1. A method for separating one or more hydrophobic proteins, for instance membrane proteins such as integral membrane proteins, from a mixture of proteins, characterized in that said mixture is partitioned in a phase system comprising a micelle-enriched aqueous phase (micelle phase) and a polymer-enriched aqueous phase (polymer phase), at least part of a polymer of the polymer phase carrying an affinity ligand (polymer-affinity ligand conjugate) that is capable of binding to an affinity structure on at least one of said one or more hydrophobic proteins.

2. The method of claim 1, characterized in that the affinity structure is native for said at least one of said one or more hydrophobic proteins.

3. The method of anyone of claims 1-2, characterized in that the affinity ligand is a metal chelate.

4. The method of anyone of claims 1-3, characterized in that the affinity structure is not native to said at least one of said one or more hydrophobic proteins.

5. The method of anyone of claims 1-4, characterized in that at least one of a buffer, a salt or an ionic detergent supporting depletion of the conjugate from the micelle phase has been incorporated into the phase system and thereby also depletion of said at least one of said one or more hydrophobic proteins from the micelle phase.

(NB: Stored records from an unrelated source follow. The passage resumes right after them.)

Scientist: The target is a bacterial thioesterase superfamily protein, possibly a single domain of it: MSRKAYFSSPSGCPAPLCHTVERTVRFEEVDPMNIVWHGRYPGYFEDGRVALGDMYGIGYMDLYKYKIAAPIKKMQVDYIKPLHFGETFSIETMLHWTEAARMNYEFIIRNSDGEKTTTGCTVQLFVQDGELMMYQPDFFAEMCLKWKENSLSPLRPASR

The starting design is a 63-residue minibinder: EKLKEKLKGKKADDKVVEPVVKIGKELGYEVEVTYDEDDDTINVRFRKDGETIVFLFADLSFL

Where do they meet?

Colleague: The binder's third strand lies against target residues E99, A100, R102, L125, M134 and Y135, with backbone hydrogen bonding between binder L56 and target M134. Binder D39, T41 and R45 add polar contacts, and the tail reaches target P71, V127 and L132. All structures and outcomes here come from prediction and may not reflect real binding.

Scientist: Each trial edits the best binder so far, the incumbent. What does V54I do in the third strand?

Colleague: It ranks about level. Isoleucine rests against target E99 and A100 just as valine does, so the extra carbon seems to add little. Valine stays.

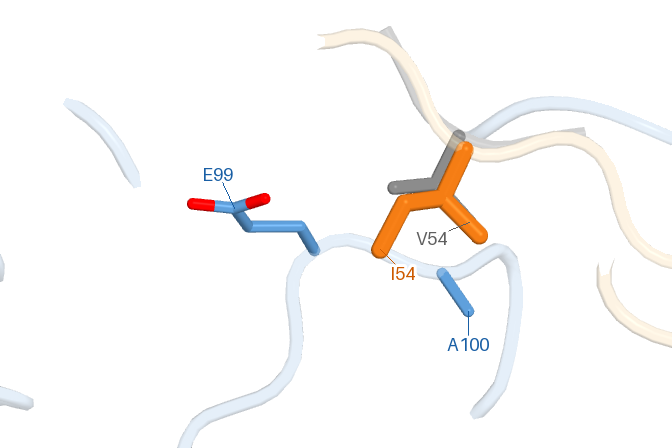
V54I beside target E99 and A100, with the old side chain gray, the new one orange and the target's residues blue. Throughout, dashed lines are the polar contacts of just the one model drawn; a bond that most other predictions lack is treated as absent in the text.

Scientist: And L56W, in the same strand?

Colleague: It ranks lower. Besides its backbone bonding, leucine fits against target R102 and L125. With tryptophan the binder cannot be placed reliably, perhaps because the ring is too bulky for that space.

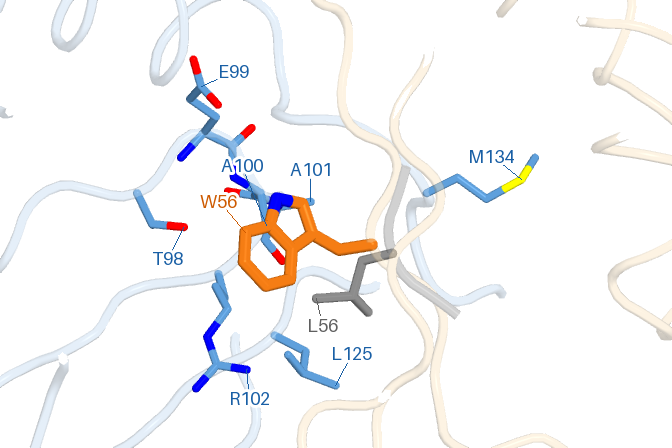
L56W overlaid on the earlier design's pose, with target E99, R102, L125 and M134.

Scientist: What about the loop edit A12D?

6. The method of anyone of claims 1-5, characterized in that

a) the polymer phase is collected after partitioning and allowed to form a second phase system comprising a second micelle phase and a second polymer phase, and

b) the conditions are changed such that the binding between the affinity ligand and the affinity structure is inhibited thereby promoting partitioning of said at least one of said one or more hydrophobic proteins to said second micelle phase which is subsequently collected whereupon said one or more hydrophobic proteins if necessary may be further purified therefrom.

7. The method of anyone of claims 1-5, characterized in that the polymer phase is collected after partitioning, that the conditions are changed such that the binding between the affinity ligand and the affinity structure is inhibited, and that said at least one of said one or more hydrophobioc proteins thereupon is incorporated into liposomes.

8. The method of anyone of claims 6-7, characterized in that the binding has been inhibited by at least one of:

(a) changing pH;

(b) treating with a structural analogue to the ligand;

(c) changing temperature;

(d) cleaving off the affinity structure from said one or more hydrophobic proteins;

(e) changing the ionic strength (salt concentration),

(f) adding a structure breaking agent.